--- Items listed in a dataset ---
* * * *

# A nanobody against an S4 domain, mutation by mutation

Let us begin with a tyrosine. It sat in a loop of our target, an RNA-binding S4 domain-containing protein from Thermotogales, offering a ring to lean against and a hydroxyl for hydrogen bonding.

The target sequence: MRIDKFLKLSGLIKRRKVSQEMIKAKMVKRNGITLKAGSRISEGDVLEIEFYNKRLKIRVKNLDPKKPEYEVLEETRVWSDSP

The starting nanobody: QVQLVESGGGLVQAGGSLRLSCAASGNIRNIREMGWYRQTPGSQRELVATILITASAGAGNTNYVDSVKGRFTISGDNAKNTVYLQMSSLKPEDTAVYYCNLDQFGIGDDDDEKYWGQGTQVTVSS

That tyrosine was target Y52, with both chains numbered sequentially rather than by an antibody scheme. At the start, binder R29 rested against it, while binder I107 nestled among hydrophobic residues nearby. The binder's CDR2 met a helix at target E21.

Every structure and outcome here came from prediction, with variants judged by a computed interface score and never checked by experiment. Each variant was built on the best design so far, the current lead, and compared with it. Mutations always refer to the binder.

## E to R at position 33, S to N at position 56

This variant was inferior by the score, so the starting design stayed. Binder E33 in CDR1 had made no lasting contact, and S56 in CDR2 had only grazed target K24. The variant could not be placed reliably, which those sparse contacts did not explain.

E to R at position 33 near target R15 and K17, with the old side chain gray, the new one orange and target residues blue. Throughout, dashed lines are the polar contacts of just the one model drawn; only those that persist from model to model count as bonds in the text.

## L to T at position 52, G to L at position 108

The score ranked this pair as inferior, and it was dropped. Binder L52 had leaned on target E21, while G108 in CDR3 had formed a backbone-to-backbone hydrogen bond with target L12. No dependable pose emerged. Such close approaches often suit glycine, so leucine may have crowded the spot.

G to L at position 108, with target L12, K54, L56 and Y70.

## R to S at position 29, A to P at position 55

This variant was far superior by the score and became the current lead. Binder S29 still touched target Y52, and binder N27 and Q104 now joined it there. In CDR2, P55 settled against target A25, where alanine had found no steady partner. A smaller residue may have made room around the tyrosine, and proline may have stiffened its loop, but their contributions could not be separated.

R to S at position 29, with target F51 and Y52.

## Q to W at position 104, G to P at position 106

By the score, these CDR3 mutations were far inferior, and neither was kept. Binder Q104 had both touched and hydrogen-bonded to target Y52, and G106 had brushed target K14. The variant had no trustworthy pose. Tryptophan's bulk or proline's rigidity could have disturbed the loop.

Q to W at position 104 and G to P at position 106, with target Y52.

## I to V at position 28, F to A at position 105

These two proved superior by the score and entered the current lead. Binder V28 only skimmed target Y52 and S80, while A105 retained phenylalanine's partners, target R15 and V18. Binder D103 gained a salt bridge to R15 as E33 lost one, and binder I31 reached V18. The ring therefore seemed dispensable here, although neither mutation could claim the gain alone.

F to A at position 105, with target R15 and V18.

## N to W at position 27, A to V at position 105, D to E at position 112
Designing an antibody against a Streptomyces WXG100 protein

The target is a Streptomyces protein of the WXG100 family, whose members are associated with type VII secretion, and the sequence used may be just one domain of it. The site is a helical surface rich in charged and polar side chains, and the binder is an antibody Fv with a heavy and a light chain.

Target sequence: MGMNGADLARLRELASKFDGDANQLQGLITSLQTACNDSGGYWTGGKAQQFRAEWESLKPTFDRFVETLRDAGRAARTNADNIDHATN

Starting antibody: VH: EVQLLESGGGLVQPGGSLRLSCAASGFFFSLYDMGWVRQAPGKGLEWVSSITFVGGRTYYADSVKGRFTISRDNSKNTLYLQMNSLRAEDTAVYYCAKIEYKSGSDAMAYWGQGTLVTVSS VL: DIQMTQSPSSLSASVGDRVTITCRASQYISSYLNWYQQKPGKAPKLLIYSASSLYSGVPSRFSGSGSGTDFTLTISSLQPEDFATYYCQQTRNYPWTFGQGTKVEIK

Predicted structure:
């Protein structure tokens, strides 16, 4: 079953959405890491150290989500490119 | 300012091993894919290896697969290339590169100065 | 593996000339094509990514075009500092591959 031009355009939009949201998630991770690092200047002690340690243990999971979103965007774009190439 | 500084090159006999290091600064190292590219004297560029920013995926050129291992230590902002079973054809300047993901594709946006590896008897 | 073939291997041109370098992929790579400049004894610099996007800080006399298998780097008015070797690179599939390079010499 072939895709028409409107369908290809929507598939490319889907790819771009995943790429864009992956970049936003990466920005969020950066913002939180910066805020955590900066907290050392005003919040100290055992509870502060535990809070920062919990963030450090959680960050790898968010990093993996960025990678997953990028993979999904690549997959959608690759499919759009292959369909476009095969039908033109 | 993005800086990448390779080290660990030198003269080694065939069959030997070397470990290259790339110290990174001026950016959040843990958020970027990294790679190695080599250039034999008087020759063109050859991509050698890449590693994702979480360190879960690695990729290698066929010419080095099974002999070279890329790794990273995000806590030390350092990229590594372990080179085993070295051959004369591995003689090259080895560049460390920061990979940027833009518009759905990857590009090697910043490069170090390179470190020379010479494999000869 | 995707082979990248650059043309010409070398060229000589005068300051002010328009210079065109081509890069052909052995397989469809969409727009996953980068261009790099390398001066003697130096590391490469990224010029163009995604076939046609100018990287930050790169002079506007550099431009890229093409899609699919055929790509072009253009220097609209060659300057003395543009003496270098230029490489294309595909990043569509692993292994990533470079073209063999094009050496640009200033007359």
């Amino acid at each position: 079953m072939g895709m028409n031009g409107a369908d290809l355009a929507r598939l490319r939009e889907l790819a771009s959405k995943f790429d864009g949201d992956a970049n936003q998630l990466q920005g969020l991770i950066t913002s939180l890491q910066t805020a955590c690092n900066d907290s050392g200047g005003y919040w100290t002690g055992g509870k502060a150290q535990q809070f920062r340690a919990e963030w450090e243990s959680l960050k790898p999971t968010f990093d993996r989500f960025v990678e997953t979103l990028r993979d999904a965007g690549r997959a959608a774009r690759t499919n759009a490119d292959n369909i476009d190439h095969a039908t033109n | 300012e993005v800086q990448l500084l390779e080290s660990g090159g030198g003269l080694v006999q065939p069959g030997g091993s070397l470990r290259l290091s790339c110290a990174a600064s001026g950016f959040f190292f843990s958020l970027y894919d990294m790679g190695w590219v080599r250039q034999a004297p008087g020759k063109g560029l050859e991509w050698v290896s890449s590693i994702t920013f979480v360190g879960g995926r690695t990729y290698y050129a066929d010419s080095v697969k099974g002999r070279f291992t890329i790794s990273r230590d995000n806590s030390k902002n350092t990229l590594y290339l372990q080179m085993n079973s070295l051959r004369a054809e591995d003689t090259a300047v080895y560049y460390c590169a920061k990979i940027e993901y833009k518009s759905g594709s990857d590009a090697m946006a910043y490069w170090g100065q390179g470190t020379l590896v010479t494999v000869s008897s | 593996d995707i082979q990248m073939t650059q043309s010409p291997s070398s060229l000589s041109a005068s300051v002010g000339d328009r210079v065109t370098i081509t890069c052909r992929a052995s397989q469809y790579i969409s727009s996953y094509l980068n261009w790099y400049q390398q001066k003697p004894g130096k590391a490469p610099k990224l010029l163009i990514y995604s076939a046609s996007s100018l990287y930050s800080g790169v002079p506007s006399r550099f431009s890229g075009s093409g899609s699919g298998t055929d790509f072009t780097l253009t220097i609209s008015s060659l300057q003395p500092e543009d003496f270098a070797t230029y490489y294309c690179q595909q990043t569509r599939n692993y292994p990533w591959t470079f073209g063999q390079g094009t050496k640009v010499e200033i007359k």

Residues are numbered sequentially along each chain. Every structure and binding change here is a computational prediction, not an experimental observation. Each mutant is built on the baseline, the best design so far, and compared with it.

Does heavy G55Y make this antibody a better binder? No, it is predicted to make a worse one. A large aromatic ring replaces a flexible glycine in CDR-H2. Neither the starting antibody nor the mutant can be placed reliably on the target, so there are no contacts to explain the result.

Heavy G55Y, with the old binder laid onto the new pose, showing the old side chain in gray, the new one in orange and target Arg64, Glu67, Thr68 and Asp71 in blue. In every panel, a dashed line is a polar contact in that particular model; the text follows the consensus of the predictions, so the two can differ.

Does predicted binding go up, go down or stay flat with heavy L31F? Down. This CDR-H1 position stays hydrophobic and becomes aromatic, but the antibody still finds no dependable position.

* * * *

--- What this task involves ---
Show the lines in the entries above that include the string "orange".

--- Task answer ---
E to R at position 33 near target R15 and K17, with the old side chain gray, the new one orange and target residues blue. Throughout, dashed lines are the polar contacts of just the one model drawn; only those that persist from model to model count as bonds in the text.
Heavy G55Y, with the old binder laid onto the new pose, showing the old side chain in gray, the new one in orange and target Arg64, Glu67, Thr68 and Asp71 in blue. In every panel, a dashed line is a polar contact in that particular model; the text follows the consensus of the predictions, so the two can differ.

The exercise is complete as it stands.